Потому я явился к Жириновскому на Рыбников переулок один, а очень жаль. Ибо нет уже тех забитых фанерой окон, рваных обоев и прочих атрибутов героического периода становления политической партии. Впрочем, в понедельник 17 февраля я не попал к Жириновскому, я отменил свидание, позвонил в «Советскую Россию» и попросил отменить. В понедельник в 14 часов меня ждал в Верховном Совете Бабурин. Справляюсь со своим блокнотом «20 подъезд, 6 этаж, комната 93».

К Жириновскому же я попал 18 февраля. Помню, что день был холодный, но я почему-то отправился пешком. Я спустился по улице Герцена до бульвара, и по нему вышел на Пушкинскую площадь, и от нее мимо кинотеатра «Россия» пошел по бульварам на Трубную. Трубная площадь вся оказалась разрытой и развороченной, чудовищные котлованы и траншеи обросли ледяными сталактитами и сталагмитами, над всей этой территорией стоял адский пар, целое облако. Пересекая по деревянным мосткам этот мерзкий холодный пейзаж, из котлована из льда и глины выпирали какие-то немыслимой толщины трубы, я, помню, подумал, что так же разворочена и брюхом кверху лежит во льду и грязи Россия. На Сретенке оказалось, что я напрочь позабыл топографию этого района Москвы. Между тем, я провел здесь часть жизни. Я обитал в свое время (два раза) на Уланском переулке, тотчас после свадьбы жил я там с молодой женой Еленой в мастерской художника Бачурина, а до этого обитал в 1968 году в здании школы, в квартире бывшего директора. Где-то здесь же, на Луковом переулке свил себе гнездо когда-то мой приятель художник Виталий Стесин, полубезумный тип. В доме акционерного общества «Россия» жил и здесь же умер художник Юло Соостер и нынешний гений (его и тогда уже считали гением) — скушный, как сельский счетовод, художник Илья Кабаков. В дом этот ходил я часто по воняющим кошачьей и человеческой мочой и содержимым мусорных ведер черным лестницам «в гости» к сытым уже тогда художникам: стрельнуть трешник или десятку.

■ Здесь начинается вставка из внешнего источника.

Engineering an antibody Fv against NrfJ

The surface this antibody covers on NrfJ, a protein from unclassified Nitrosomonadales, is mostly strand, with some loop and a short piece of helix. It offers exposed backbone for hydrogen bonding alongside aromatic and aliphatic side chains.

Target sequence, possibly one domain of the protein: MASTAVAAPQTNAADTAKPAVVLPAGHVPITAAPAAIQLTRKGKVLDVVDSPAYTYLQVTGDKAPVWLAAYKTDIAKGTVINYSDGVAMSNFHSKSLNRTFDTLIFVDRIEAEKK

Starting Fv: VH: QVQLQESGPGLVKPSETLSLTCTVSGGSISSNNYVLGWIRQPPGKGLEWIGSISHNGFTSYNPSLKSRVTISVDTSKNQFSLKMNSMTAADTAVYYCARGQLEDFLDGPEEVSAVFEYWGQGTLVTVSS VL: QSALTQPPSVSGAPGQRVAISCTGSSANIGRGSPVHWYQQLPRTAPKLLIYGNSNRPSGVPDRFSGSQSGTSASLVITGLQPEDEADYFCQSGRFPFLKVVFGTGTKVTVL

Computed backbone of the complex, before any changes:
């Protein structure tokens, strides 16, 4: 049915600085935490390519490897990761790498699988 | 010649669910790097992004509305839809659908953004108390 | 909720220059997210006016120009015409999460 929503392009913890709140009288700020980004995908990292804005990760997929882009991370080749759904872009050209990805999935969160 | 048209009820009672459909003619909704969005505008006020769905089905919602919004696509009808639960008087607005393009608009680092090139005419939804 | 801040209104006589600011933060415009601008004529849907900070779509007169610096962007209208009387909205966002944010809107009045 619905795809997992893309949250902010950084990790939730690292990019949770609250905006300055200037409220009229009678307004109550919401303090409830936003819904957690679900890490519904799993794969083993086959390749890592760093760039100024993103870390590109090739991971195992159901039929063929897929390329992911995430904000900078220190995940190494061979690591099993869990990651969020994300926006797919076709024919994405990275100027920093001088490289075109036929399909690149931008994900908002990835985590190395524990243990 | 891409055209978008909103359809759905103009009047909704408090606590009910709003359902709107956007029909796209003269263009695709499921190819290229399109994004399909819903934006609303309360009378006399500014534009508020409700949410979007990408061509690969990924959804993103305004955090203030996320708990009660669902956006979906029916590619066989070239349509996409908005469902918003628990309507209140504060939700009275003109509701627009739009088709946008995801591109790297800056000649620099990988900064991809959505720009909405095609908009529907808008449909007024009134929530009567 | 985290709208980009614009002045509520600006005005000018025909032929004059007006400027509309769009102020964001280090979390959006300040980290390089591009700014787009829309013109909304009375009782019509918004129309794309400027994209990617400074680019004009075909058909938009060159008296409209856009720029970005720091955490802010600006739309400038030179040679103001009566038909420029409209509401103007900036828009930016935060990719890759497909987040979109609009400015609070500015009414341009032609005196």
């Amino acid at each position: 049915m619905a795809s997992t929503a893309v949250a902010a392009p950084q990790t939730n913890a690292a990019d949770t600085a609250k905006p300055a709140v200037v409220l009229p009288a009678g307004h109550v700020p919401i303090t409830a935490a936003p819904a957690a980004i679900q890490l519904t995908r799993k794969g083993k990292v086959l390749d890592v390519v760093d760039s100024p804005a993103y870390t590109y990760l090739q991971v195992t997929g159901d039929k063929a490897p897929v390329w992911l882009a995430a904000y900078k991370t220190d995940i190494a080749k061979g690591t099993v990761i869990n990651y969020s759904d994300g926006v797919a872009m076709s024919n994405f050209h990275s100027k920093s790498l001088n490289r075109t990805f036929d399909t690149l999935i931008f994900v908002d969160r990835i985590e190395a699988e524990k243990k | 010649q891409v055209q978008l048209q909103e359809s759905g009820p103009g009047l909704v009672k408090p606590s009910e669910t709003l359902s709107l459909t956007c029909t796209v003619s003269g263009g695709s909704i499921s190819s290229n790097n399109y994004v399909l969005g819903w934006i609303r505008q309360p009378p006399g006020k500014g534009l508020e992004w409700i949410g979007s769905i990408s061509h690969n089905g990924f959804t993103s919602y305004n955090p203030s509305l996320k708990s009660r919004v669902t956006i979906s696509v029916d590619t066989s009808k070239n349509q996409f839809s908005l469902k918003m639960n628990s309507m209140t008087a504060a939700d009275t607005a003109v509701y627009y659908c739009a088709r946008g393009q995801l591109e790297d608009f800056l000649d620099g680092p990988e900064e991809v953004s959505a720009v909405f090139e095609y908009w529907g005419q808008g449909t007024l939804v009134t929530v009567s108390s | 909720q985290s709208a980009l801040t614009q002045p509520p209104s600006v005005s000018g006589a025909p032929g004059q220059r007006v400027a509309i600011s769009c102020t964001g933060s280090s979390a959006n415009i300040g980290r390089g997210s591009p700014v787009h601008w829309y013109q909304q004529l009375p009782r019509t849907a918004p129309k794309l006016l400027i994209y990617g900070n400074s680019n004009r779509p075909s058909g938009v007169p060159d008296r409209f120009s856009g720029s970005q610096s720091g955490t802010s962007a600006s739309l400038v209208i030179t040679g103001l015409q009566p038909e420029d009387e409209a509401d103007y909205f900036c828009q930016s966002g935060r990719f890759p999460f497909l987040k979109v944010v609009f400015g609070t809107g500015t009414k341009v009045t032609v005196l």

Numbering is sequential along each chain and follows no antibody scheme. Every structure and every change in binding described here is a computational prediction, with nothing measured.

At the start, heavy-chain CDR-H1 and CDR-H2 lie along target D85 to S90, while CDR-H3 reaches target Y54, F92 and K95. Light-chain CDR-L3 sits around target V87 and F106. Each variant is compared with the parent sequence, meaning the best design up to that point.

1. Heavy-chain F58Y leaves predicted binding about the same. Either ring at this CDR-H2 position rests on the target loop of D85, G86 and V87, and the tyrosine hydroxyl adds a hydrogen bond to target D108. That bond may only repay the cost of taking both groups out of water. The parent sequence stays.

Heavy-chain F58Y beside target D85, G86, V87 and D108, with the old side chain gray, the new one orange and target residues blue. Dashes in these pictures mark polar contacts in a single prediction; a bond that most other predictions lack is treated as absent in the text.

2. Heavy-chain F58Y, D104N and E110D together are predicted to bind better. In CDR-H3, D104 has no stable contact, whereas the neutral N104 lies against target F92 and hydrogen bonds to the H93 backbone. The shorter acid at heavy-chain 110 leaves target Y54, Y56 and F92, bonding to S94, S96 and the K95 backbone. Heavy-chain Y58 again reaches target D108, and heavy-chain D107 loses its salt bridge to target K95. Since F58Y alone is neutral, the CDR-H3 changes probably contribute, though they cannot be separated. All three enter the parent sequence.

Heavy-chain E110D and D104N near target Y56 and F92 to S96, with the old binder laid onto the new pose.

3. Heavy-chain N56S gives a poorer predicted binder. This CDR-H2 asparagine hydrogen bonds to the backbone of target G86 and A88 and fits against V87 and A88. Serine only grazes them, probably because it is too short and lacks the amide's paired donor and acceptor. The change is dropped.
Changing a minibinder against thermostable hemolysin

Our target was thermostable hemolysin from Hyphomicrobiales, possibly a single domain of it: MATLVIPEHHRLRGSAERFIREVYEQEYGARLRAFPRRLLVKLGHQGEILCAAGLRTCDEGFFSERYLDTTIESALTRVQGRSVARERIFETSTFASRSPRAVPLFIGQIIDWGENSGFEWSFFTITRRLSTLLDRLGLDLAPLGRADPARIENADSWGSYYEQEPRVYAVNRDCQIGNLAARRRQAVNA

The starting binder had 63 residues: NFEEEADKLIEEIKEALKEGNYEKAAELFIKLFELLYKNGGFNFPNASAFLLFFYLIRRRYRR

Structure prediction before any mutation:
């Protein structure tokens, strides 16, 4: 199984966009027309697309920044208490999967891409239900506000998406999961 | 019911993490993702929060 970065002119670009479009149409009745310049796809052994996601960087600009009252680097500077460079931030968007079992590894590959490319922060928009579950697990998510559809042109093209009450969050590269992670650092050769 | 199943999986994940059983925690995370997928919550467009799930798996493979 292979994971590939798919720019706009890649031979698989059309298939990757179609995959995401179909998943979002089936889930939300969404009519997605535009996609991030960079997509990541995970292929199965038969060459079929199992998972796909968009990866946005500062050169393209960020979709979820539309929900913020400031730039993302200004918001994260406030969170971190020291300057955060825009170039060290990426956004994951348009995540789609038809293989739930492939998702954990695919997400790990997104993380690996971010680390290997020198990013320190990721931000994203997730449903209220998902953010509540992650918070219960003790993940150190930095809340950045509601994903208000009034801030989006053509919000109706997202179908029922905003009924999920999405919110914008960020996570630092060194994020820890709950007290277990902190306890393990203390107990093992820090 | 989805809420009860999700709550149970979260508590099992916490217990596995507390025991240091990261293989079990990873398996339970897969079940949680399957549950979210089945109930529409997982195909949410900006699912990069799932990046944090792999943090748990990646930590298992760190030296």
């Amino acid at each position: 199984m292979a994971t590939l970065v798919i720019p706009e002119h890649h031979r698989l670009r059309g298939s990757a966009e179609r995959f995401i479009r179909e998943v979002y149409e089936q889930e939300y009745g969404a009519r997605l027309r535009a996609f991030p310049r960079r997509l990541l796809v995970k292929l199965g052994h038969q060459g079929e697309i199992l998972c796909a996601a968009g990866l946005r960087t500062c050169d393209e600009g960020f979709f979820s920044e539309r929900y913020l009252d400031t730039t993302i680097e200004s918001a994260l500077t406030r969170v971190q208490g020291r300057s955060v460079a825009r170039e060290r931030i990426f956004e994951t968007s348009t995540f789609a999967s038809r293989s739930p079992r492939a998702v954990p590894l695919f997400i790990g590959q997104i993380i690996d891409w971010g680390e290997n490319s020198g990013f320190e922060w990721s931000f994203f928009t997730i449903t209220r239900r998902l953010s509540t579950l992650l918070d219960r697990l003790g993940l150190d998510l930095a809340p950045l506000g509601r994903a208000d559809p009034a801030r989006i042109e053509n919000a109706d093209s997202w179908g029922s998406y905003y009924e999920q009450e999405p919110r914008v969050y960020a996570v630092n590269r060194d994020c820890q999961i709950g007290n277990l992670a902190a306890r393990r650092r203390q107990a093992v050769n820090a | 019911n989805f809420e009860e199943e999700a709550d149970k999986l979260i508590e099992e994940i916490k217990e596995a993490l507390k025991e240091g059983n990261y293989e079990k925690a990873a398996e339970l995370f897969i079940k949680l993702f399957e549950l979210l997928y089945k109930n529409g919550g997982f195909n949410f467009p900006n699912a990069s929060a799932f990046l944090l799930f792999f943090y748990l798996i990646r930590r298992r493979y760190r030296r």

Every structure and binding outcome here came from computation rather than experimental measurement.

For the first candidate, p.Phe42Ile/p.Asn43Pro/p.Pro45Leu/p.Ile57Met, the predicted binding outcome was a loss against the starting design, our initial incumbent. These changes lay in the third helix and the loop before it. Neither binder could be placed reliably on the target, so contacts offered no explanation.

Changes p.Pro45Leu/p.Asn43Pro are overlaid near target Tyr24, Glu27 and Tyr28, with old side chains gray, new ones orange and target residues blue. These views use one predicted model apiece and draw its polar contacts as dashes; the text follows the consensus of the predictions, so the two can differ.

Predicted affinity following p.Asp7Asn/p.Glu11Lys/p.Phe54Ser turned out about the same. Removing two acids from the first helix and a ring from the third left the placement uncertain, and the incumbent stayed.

Все эти мысли обуревали меня, когда я вышел на Сретенку. Нормальные, впрочем, мысли, я впервые попал в эту часть города после 20 лет отсутствия, и, разумеется, попал под влияние прошлого: все оно нахлынуло на меня и лишь силою воли я заставил себя взглянуть на часы: было без семи минут два часа дня. Потому я спросил о Рыбниковом переулке первую попавшуюся русскую бабку: та не знала. Вторую, третью бабку, парня… все эти люди или не знали, или тоже, как я, откуда-то приехали… Только четвертая старуха обстоятельно объяснила мне, как туда попасть, и еще объясняла, а я уже бежал. Потому я прибежал на свидание к Владимиру Вольфовичу.

Дальняя часть Рыбникова переулка терялась в развалинах. Ближняя была заключена в дощатый забор. Из здания, облупленного и жалкого, вышла с ведром грязной воды уборщица и выплеснула воду на тротуар. «Это дом один?» — спросил я ее. «Один. А кого ищешь?» «Тут Либерально-демократическая партия помещается..?» Краснощекая крестьянская физиономия, платок сбился, прядь волос, ехидная улыбочка исказила лицо: «Партия… ха-ха, это эти-то сумасшедшие? Партия… называется, ой умру… Чего ходят, чего шляются… Третий этаж».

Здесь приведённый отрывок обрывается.